Kepala Dinas Pemberdayaan Masyarakat Desa (PMD) Pemkab Tobasa, Henry Silalahi mengatakan, bangga atas capaian Kepala Desa (Kades) Dolok Nauli, Tunggul Sirait. Sebagai contoh di Tobasa yang telah membuat peraturan mengenai pemberdayaan anak atau perlindungan anak dan ini merupakan suatu kemajuan.

“Desa ini memang sudah sejak lama menjadi contoh dan panutan di Tobasa. Bukan memulai dari sekarang keberhasilan dan capaian Desa Dolok Nauli. Terlebih peran serta dari PT TPL yang mendukung PAAR, yang penuh cinta dan kasih sayang,” tutur Henry, Selasa (12/11/2019).

Camat Parmaksian, Paiman Butarbutar menuturkan, kemitraan dengan perusahaan menjadi faktor penentu peningkatan PAAR di Desa Dolok Nauli. Terlebih pihak PT TPL yang sudah membantu dalam pengelolaan Rumah Belajar Artia dalam membentuk karakter anak dan remaja di Desa Dolok Nauli.

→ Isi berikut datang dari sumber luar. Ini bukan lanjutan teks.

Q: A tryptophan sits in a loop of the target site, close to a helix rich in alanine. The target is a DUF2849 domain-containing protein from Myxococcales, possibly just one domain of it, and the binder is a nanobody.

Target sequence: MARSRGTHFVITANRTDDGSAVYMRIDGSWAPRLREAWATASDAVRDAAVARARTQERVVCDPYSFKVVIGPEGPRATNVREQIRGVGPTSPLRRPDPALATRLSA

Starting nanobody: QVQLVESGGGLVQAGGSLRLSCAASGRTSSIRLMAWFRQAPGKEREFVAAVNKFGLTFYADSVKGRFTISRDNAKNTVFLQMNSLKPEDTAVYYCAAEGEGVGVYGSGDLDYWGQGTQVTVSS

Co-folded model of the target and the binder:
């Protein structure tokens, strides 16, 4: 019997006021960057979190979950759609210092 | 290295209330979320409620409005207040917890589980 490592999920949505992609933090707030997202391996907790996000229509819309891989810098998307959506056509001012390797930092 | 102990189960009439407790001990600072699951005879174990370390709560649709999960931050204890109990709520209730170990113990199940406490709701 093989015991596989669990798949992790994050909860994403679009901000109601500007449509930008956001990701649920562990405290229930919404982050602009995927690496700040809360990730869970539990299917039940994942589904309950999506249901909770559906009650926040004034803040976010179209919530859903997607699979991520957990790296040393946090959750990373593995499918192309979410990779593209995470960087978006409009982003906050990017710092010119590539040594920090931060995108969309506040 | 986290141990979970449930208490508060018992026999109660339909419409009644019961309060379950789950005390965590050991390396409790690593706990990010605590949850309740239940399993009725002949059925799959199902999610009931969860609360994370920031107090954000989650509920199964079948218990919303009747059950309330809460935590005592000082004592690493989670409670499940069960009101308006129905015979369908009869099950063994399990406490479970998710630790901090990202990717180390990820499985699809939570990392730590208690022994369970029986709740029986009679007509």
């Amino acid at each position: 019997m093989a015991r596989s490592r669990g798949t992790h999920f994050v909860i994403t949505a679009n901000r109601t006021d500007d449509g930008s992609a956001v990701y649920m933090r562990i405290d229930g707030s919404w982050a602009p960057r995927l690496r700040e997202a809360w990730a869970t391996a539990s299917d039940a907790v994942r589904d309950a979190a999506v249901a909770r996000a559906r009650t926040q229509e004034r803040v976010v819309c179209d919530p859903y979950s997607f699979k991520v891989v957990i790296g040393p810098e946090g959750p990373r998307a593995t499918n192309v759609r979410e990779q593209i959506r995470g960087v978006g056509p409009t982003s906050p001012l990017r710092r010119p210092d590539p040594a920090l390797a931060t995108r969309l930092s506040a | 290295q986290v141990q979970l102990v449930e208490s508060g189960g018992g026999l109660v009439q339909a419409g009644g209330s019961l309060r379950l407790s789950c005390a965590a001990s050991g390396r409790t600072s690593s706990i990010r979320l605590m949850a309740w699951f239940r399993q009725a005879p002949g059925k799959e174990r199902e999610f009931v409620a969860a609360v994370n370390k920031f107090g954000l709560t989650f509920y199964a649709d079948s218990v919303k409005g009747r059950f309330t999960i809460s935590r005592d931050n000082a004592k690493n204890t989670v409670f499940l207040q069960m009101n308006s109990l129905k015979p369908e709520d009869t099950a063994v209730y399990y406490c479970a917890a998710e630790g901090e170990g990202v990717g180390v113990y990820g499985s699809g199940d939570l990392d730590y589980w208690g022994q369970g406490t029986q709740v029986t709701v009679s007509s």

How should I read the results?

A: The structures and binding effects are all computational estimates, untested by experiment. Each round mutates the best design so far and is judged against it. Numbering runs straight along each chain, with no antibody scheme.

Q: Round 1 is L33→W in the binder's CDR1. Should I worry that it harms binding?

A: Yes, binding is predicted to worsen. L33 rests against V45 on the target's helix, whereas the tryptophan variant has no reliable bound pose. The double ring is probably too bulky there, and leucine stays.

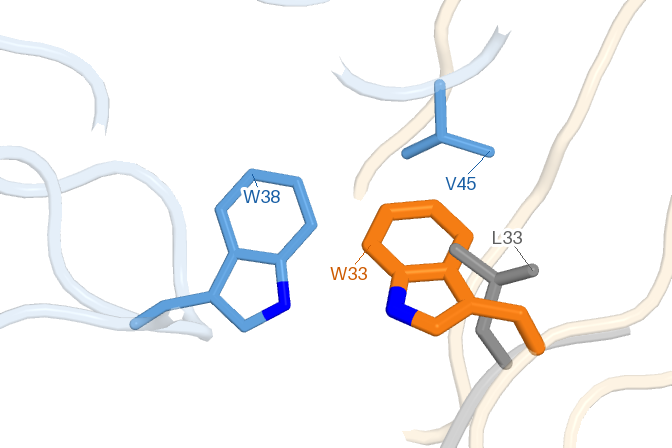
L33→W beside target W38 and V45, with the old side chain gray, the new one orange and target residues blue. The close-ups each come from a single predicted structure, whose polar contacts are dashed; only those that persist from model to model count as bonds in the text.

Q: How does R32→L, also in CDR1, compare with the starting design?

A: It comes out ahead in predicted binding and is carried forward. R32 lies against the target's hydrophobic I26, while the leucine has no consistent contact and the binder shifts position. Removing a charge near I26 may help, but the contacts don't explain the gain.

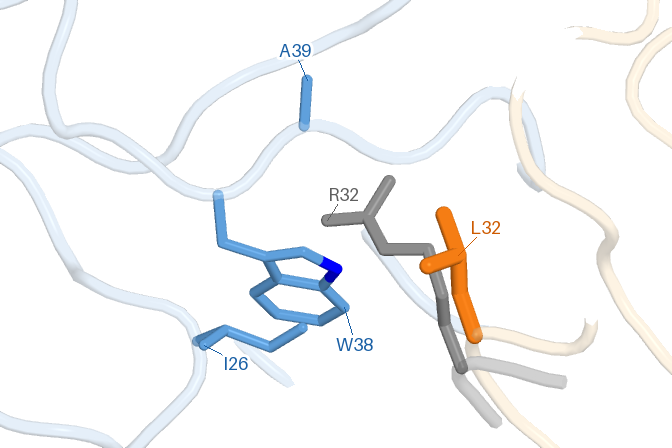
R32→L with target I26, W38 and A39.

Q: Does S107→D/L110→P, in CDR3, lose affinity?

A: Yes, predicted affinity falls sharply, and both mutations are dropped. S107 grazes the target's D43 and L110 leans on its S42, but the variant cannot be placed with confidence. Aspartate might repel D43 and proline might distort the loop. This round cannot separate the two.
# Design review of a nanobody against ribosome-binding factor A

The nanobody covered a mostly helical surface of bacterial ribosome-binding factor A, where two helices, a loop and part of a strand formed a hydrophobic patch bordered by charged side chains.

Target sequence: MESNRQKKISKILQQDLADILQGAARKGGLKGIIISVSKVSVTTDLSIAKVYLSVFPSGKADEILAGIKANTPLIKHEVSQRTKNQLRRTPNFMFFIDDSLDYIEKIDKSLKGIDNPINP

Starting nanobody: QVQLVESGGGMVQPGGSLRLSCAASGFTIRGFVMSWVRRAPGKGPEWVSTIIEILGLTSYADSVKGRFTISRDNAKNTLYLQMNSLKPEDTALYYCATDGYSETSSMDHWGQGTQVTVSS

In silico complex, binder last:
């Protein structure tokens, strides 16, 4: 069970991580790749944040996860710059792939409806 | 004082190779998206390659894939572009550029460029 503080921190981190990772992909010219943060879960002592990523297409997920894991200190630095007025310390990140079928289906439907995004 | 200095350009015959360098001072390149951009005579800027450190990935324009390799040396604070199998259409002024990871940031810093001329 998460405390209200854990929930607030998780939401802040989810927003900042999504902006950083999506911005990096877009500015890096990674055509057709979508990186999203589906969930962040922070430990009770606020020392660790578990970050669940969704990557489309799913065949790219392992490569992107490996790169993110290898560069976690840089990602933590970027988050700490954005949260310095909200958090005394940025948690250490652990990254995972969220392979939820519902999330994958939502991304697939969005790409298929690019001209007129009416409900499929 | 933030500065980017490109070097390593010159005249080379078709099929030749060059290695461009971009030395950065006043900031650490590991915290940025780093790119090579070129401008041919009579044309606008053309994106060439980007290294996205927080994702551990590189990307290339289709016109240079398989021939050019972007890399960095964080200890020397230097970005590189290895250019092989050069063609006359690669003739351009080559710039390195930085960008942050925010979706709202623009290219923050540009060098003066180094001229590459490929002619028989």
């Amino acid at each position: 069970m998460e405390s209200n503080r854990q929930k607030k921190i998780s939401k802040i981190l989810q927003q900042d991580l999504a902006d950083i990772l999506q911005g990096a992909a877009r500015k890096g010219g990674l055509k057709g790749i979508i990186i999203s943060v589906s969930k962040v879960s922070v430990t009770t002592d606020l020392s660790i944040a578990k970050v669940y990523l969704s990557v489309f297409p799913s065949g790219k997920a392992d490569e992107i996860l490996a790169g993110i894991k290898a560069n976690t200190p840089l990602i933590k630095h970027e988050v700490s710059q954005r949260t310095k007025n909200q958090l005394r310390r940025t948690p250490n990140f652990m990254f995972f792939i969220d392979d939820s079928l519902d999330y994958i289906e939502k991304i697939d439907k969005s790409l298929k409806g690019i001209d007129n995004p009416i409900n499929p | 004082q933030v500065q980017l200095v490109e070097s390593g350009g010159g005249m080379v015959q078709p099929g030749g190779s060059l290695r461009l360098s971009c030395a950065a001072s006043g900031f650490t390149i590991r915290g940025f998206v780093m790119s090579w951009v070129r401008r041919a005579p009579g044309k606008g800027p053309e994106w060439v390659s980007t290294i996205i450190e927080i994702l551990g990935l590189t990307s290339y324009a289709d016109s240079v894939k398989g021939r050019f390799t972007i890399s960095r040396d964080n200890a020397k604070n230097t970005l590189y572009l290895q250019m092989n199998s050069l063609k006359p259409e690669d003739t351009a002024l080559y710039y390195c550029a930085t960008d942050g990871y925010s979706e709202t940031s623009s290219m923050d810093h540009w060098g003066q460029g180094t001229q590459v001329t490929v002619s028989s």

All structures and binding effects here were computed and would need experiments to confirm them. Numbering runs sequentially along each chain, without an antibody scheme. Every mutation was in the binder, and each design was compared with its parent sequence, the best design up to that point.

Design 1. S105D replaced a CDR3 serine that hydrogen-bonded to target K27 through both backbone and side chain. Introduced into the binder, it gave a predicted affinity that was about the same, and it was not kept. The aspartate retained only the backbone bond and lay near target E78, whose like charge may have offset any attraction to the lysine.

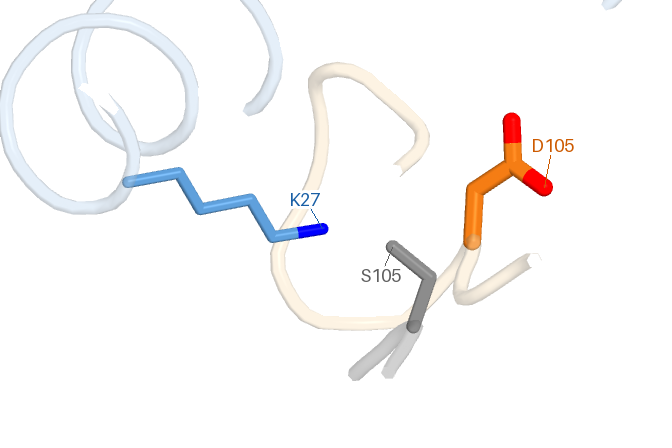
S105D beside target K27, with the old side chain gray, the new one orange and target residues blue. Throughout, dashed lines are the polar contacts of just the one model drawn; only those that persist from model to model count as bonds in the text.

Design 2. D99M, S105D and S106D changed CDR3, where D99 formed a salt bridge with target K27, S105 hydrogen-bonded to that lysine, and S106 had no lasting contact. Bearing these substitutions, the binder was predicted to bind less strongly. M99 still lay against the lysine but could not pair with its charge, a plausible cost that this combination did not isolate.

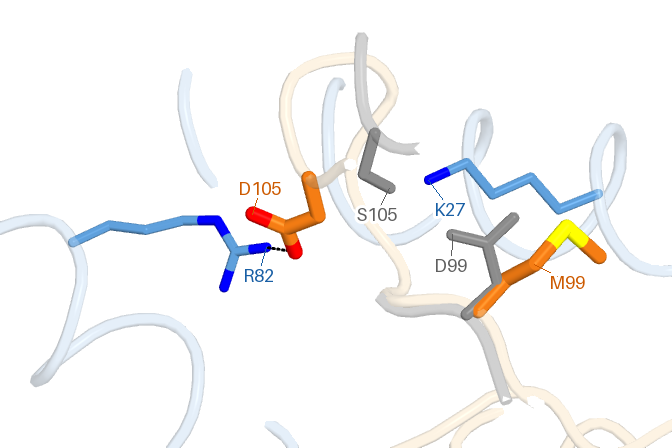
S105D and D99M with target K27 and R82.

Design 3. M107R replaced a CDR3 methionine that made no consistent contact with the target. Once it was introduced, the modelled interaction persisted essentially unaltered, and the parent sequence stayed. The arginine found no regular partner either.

“Seperti Rumah Belajar Artia, membentuk anak dan remaja menjadi kreatif, cerdas dan berbudaya baik. Dengan jenis kegiatan seperti, seni rupa, musik, seni teater dan drama, opera, seni tari, tortor dan bimbingan kerohanian,” pungkas Paiman.

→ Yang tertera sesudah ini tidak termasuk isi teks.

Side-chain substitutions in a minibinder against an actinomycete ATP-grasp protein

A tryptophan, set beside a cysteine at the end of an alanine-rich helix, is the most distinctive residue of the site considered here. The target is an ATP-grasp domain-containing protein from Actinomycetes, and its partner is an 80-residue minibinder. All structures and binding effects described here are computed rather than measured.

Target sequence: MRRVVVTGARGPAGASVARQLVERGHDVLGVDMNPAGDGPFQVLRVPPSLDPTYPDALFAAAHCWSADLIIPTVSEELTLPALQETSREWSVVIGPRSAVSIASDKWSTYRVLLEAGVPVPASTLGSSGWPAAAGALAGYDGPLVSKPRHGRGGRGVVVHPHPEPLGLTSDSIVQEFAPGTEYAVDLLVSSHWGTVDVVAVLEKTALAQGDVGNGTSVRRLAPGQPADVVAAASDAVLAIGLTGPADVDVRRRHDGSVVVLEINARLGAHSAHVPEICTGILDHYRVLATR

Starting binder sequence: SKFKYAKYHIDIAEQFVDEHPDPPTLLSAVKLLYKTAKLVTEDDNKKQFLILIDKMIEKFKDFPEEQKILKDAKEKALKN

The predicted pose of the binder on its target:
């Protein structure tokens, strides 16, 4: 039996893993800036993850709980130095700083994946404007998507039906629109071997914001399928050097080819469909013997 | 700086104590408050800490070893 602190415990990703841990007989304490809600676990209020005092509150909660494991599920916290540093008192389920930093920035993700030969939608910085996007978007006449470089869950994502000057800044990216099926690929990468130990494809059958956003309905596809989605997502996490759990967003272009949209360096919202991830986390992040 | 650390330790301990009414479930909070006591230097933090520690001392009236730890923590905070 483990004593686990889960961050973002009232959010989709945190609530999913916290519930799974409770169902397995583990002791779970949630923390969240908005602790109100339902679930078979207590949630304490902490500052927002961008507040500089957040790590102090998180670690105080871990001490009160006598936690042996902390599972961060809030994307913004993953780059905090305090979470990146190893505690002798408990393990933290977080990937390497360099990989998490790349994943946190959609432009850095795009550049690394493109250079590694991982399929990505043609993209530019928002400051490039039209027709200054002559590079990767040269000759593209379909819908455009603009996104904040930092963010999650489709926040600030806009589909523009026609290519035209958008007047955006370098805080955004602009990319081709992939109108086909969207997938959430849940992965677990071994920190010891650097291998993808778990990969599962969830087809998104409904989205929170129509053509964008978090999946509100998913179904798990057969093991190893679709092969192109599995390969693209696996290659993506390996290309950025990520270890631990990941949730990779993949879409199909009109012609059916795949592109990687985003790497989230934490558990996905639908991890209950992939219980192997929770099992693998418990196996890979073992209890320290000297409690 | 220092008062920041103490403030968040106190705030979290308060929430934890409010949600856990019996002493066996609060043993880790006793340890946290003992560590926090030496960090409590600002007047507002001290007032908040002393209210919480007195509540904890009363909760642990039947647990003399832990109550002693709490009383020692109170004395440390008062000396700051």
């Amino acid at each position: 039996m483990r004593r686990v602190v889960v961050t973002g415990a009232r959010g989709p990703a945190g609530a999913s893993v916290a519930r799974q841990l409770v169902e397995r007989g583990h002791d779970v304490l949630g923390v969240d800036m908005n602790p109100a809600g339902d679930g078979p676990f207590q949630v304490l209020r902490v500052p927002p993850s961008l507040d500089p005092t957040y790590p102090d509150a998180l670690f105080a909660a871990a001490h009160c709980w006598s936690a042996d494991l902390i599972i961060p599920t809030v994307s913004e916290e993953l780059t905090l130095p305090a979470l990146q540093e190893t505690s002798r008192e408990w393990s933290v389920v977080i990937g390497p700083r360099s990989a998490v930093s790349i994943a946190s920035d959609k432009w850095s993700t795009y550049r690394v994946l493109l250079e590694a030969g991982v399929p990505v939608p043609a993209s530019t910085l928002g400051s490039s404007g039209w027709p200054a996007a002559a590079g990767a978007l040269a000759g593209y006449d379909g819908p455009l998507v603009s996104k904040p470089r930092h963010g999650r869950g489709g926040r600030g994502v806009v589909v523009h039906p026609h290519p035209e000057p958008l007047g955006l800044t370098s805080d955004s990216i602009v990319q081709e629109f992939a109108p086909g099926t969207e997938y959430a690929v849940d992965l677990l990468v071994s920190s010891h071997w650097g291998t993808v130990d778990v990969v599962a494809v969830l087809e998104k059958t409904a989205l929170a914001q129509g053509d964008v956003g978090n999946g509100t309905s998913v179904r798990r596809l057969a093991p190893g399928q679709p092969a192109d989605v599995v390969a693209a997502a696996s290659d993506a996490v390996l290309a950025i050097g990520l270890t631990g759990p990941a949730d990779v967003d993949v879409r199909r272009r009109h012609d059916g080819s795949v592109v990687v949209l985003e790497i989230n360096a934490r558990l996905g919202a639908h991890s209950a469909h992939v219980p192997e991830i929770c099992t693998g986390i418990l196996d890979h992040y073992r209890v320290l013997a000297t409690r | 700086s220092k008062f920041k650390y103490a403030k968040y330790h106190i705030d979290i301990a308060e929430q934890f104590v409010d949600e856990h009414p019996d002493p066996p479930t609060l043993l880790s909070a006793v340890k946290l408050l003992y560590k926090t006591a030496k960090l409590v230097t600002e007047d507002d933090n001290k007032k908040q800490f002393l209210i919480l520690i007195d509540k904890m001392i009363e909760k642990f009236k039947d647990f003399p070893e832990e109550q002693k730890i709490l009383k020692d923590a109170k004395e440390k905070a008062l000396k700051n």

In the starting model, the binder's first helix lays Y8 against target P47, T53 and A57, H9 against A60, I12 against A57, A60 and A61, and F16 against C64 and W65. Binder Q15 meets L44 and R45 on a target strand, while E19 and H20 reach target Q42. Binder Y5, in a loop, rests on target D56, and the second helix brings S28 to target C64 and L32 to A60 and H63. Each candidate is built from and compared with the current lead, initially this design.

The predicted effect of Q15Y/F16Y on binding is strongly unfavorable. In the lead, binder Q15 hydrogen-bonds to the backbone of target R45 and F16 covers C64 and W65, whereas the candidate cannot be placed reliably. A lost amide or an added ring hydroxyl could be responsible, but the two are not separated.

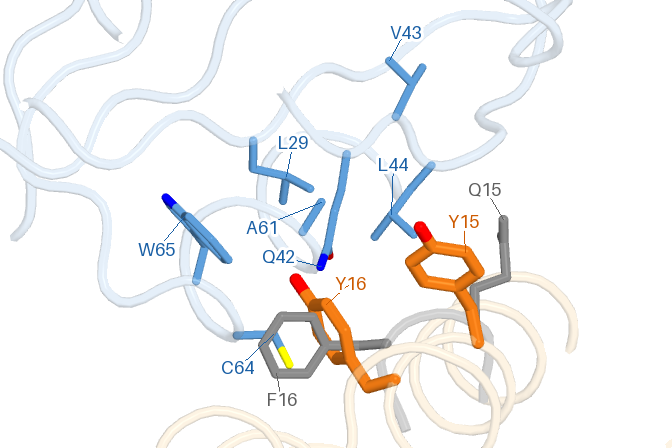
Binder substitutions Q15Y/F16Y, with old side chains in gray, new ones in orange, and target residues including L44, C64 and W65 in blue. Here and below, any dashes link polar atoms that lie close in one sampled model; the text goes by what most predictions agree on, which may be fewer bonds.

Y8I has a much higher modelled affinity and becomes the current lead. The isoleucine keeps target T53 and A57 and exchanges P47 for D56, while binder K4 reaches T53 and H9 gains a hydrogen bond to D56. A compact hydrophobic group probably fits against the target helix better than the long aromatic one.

Lanjut Paiman, PT TPL juga mengadakan lomba untuk tingkat SD, SMP dan SMA dalam 8 bentuk perlombaan. Seperti, lomba mewarnai, melukis, membaca, menyanyi, menghapal Pancasila, pianika, manortor tingkat SMP dan SMA dan pidato.

“Kami berharap perusahaan jangan pernah jenuh untuk mendukung aset bangsa, yaitu anak dan remaja. Ini untuk membentuk generasi emas bangsa dalam melanjutkan pembangunan di Indonesia, khususnya Tobasa,” harap Paiman.

Diketahui evaluasi program PKK kategori PAAR di Desa Dolok Nauli itu dihadiri tim Provinsi Sumatera Utara yaitu, Bidasari Daulay dan Yuniar Marpaung. (asri)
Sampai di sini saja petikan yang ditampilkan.